I need every line that includes the word "about" copied from the material.

- [Material provided]:
▽
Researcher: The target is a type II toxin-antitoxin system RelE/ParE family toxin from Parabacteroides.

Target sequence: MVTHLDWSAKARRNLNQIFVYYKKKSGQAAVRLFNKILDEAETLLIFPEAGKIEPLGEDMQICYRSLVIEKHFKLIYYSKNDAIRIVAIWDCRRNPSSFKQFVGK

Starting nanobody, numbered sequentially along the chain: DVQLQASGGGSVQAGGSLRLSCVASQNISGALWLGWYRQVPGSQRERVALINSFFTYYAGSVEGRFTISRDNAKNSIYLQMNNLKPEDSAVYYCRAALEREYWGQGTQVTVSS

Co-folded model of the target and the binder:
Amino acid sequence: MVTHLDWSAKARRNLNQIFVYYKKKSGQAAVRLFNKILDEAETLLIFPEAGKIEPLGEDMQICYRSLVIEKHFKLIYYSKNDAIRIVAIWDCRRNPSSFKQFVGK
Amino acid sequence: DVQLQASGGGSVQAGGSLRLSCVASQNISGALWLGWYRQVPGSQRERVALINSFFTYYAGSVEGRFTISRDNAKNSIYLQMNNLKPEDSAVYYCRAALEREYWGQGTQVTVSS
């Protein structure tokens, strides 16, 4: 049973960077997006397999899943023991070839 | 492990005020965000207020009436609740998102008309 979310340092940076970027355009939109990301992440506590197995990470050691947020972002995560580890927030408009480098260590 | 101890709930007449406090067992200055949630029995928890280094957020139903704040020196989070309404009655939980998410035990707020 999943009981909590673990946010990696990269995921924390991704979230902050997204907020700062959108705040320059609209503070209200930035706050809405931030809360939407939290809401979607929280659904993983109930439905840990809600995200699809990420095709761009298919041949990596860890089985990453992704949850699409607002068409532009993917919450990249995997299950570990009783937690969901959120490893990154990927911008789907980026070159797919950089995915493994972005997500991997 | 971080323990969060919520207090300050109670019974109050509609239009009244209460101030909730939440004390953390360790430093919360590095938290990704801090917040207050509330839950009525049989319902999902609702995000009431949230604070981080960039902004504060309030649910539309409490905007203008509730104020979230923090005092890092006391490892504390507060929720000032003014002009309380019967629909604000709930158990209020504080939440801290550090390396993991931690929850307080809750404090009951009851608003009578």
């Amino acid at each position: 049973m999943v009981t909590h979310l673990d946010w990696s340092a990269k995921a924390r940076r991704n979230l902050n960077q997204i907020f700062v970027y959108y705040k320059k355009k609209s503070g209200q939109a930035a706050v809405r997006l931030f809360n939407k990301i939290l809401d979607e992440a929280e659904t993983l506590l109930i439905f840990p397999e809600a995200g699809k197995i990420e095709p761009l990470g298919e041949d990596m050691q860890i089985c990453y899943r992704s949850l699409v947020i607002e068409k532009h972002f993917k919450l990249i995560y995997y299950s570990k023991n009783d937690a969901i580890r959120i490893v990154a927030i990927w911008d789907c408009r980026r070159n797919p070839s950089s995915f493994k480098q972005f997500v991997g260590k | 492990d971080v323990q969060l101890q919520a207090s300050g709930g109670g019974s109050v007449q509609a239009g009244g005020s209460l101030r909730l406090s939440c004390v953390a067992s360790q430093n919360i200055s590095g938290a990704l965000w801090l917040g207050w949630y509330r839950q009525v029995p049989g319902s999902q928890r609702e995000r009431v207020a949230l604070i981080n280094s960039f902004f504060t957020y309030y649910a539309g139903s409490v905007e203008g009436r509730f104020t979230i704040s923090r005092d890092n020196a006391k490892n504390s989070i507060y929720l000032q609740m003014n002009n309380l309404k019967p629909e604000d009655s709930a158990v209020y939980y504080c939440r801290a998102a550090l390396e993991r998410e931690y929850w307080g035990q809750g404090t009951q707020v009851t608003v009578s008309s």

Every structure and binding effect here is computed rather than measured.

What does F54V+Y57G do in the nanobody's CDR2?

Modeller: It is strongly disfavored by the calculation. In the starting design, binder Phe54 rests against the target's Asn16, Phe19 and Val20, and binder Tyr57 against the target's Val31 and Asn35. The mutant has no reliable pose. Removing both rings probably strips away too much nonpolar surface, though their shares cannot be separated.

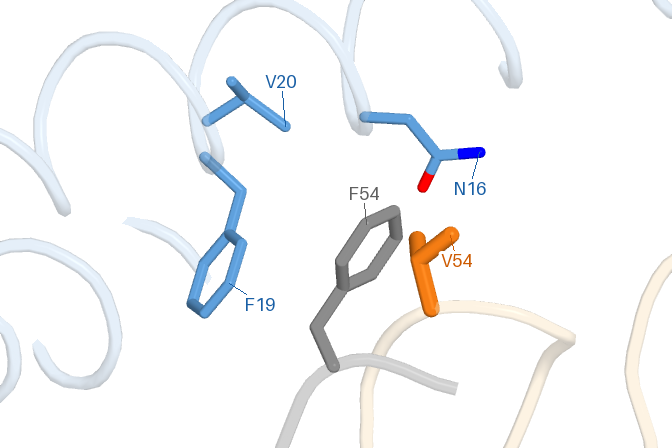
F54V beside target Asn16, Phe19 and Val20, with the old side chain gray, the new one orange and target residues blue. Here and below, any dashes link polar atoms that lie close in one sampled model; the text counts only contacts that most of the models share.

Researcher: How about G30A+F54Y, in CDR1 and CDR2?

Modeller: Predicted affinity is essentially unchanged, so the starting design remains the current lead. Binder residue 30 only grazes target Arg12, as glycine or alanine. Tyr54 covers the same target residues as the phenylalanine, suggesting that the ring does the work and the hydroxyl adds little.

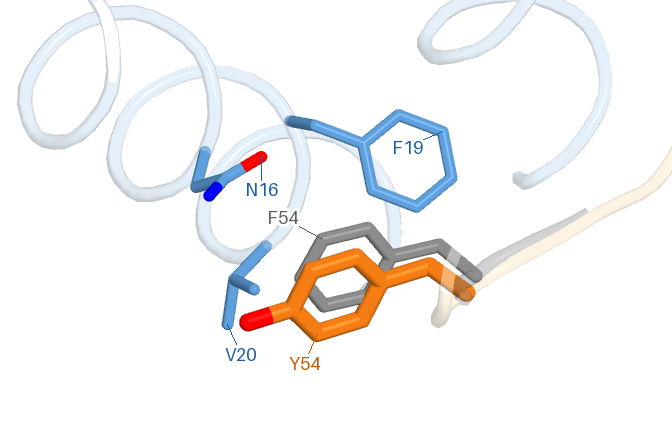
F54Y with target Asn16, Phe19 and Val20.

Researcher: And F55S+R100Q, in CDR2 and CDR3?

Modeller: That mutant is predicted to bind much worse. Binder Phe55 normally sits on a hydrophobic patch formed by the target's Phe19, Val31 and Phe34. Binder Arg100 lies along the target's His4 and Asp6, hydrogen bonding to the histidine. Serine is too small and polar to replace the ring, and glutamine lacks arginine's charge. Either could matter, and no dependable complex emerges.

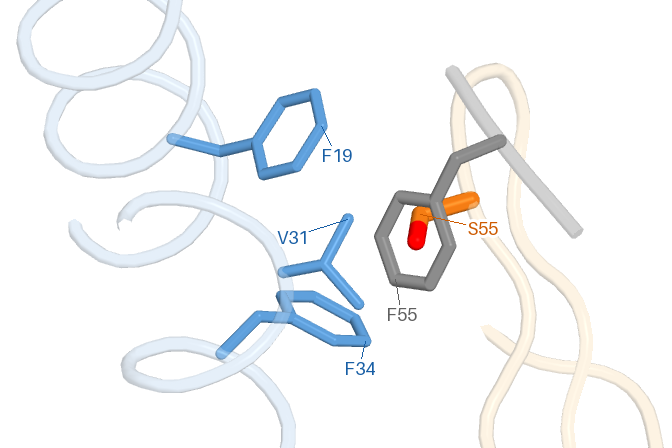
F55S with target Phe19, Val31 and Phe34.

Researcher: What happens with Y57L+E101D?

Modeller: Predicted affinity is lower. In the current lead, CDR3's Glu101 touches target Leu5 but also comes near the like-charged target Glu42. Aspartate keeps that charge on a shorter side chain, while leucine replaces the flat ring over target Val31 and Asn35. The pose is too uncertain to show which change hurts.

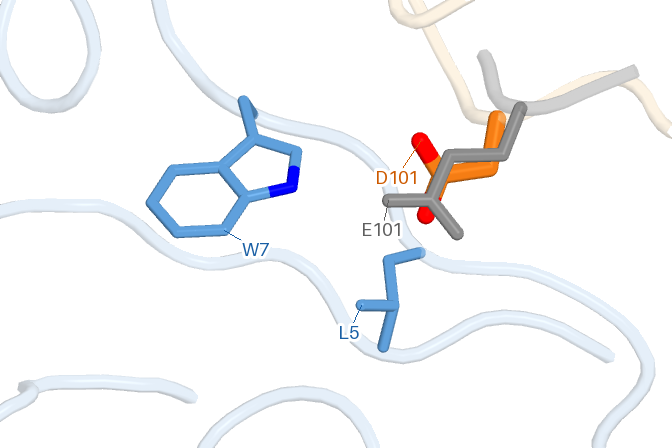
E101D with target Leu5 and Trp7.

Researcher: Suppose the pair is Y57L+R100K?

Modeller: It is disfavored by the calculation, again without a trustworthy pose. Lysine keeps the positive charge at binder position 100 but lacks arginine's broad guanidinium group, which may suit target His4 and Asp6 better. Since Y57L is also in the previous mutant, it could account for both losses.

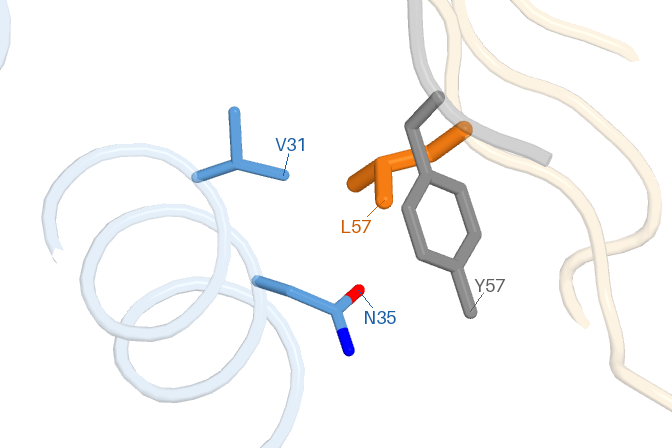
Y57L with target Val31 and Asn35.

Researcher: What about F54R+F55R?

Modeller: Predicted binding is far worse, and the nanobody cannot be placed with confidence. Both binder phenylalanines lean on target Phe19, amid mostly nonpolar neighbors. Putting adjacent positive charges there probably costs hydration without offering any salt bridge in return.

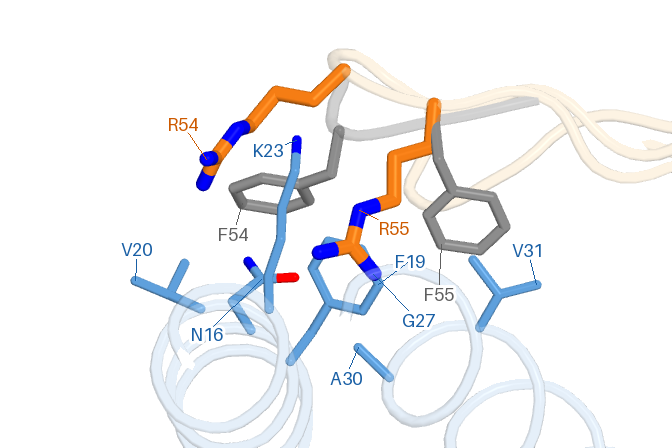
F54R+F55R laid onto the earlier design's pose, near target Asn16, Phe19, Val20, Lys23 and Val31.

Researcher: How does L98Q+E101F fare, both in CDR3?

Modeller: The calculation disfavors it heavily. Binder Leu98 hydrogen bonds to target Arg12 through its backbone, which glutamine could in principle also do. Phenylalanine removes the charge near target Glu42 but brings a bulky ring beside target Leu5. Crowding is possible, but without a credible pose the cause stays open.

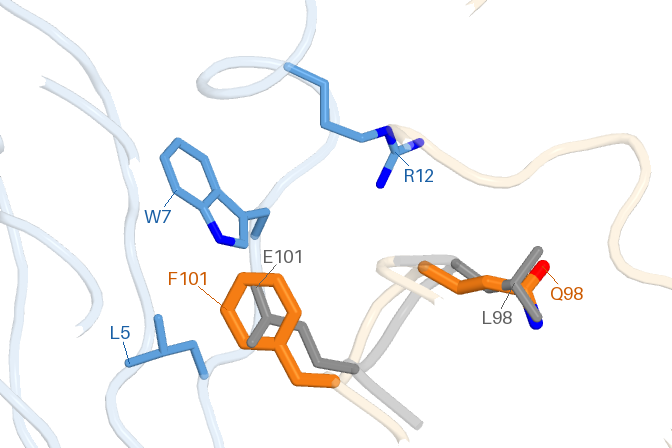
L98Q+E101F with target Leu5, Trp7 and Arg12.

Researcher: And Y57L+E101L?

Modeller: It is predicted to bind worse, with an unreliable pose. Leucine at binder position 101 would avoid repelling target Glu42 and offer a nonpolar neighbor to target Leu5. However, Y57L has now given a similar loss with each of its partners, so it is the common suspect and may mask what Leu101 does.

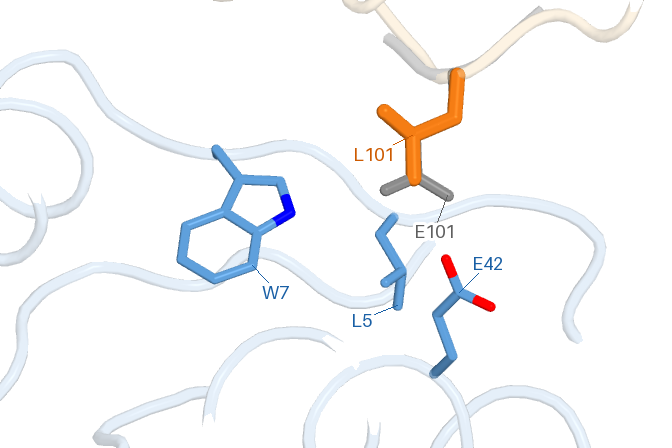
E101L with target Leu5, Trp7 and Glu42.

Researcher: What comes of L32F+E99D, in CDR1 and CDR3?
△
- [Output below]:
Researcher: How about G30A+F54Y, in CDR1 and CDR2?
Researcher: What about F54R+F55R?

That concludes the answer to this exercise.